Commission misrepresents industry training
Human Rights Commission misrepresents industry training
8 September 2005
“It appears the Human Rights Commission (HRC) has made a startlingly inadequate analysis of industry training to arrive at a preconceived idea of discrimination in its latest ‘National Equal Opportunities Network’ publication”, said Darel Hall Executive Director of the Industry Training Federation.
“The HRC has used negative and emotive language to create heat rather than shed light. For example the HRC says the Pacific share of Modern Apprentices at 2.3% compared to Pacific Youth (those under 25) ‘should set alarm bells ringing’.

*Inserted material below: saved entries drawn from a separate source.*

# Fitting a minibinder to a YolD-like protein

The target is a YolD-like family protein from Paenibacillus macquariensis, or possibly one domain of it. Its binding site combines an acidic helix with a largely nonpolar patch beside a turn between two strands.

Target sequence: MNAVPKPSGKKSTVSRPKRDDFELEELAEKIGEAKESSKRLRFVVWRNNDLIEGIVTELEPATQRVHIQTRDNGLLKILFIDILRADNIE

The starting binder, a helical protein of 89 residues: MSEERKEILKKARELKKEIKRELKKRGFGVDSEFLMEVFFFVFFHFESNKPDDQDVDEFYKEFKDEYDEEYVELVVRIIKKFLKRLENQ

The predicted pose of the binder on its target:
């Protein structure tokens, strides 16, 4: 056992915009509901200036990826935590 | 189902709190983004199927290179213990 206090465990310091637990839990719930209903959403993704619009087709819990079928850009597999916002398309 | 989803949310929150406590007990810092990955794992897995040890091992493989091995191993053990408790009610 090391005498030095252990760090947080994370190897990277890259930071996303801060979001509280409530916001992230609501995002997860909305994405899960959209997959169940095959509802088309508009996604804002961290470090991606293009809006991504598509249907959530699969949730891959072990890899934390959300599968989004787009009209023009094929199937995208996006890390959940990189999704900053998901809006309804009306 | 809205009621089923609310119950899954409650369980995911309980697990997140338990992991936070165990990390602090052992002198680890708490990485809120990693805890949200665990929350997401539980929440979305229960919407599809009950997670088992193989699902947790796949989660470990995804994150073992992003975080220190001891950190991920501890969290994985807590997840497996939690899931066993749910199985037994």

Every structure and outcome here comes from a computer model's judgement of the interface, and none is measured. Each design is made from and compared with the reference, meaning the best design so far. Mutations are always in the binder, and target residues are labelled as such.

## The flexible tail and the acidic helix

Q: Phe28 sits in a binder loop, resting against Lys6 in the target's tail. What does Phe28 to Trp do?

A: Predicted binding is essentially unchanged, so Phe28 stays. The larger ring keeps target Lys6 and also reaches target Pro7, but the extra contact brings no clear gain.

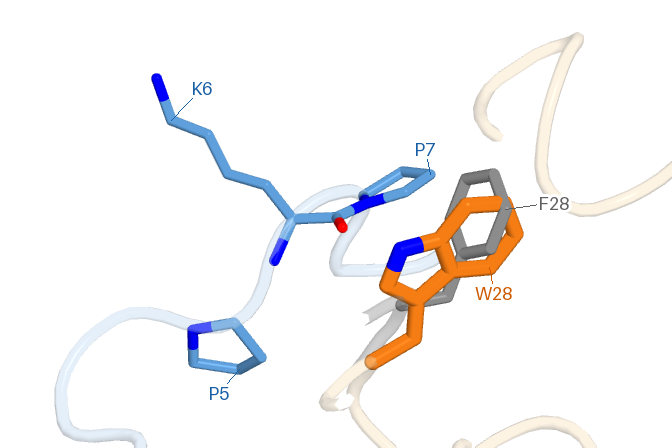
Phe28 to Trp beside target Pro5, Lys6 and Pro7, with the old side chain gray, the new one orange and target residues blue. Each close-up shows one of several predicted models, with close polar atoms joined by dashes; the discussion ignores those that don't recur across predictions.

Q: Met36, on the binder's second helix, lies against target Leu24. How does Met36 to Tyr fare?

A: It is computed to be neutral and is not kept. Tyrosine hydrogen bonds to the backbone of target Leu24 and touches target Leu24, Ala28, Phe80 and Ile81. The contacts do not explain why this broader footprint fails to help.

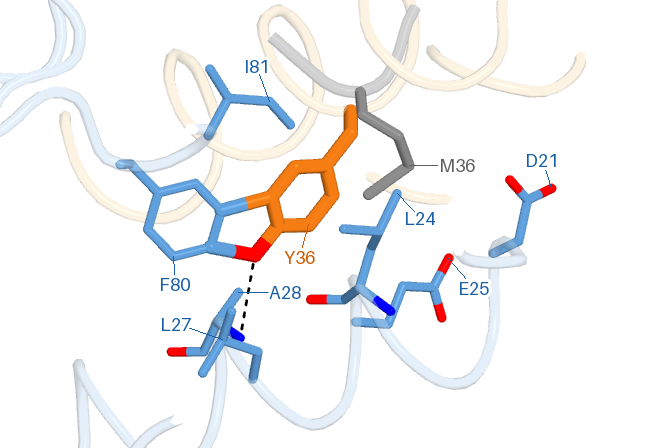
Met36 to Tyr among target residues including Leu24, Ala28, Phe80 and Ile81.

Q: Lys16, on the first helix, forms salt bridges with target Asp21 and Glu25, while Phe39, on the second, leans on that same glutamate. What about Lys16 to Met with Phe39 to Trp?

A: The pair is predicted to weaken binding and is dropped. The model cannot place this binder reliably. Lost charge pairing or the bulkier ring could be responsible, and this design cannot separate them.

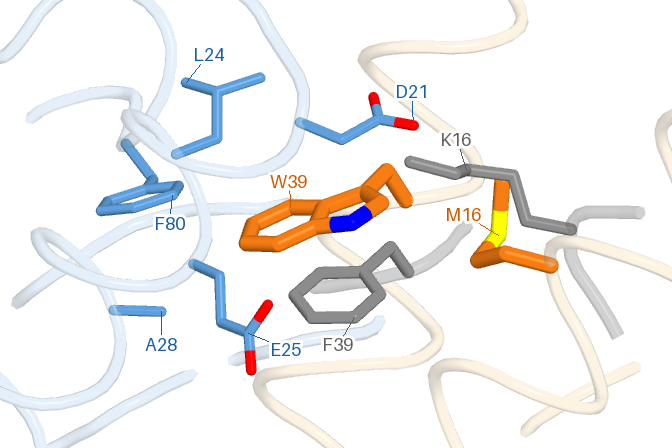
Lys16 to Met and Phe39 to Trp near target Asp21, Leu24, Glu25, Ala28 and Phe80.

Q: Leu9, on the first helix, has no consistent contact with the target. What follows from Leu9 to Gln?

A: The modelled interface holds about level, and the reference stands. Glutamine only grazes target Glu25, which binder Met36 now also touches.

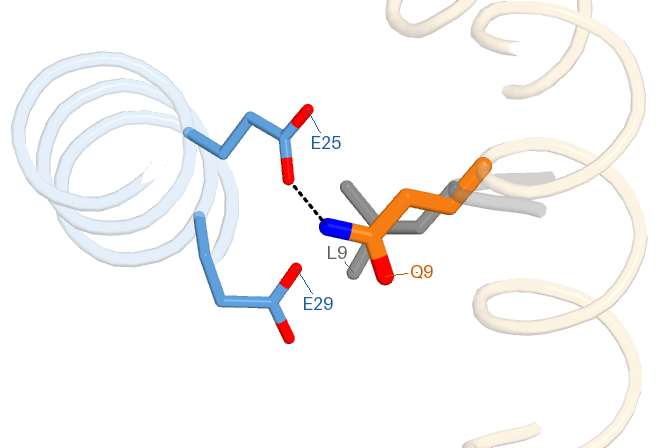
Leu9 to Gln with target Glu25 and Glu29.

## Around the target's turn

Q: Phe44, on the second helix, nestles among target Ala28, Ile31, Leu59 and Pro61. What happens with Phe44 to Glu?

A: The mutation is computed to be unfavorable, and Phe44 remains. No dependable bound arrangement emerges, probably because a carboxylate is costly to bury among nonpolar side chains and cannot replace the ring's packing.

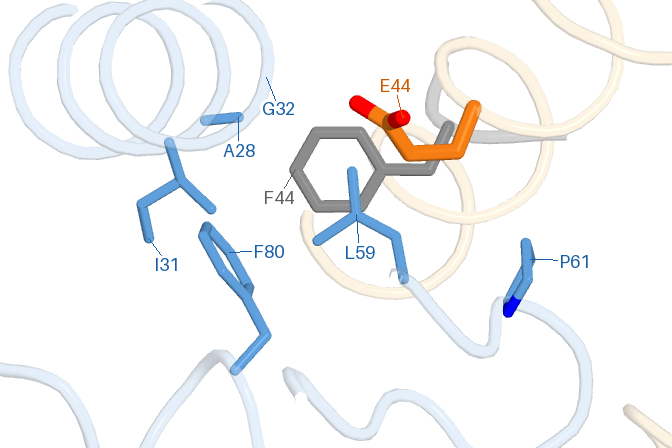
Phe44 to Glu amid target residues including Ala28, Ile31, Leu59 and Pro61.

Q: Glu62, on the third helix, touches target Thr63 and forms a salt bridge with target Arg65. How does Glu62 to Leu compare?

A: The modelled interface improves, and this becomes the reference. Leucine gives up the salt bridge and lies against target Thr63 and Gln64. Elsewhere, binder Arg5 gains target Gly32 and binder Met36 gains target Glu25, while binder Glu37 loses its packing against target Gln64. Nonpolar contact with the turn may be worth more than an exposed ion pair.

“In fact Modern Apprenticeships are designed for people aged 16 – 21, not 0 – 24, and those people must be in work. There are no apprenticeships available for ten year olds.
“Similarly the HRC argues that the 14% share for Maori under-represents the Maori 21.3% share of the overall youth population.
“The truth is the proportion of Maori in Industry Training (17%) is almost twice the proportion of Maori in the employed work force (9%). Similarly the proportion of Maori Modern Apprentices (14%) is over 50% more than Maori in the employed work force.
“Maori are the most highly represented ethnicity in Industry Training according to the 2004 statistics collated by the Tertiary Education Commission from Industry Training Organisations.
“The ethnicity with the next greatest representation compared to their employment status is Pacific peoples in Industry Training, and European/ Pakeha in Modern Apprentices.
“ITOs are proud of their customized training for employers, and proud of customizing learning to fit people with different learning needs. We do a good job for trainees, and that includes Maori and Pacific peoples.
“The HRC needs to represent the situation accurately and stop mindless finger pointing that the facts don’t support”, said Darel Hall.
For further information see:
ITF research on Maori and Female participation
Formed in 1996, the Industry Training Federation (ITF) is a membership-based organisation representing all 41 Industry Training Organisations (ITOs). The ITF advocates on behalf of its member ITOs to government and works with agencies and sector groups to improve the policy for and delivery of Industry Training.
Over 30,000 businesses and other organisations, and nearly 140,000 people were in Industry Training in 2004.
The costs of Industry Training are shared between employers and the government. In 2004 the government invested $125 million, while the industry contributed $47 million in cash. The total investment of industry is estimated to be at least 1.5 times the government investment.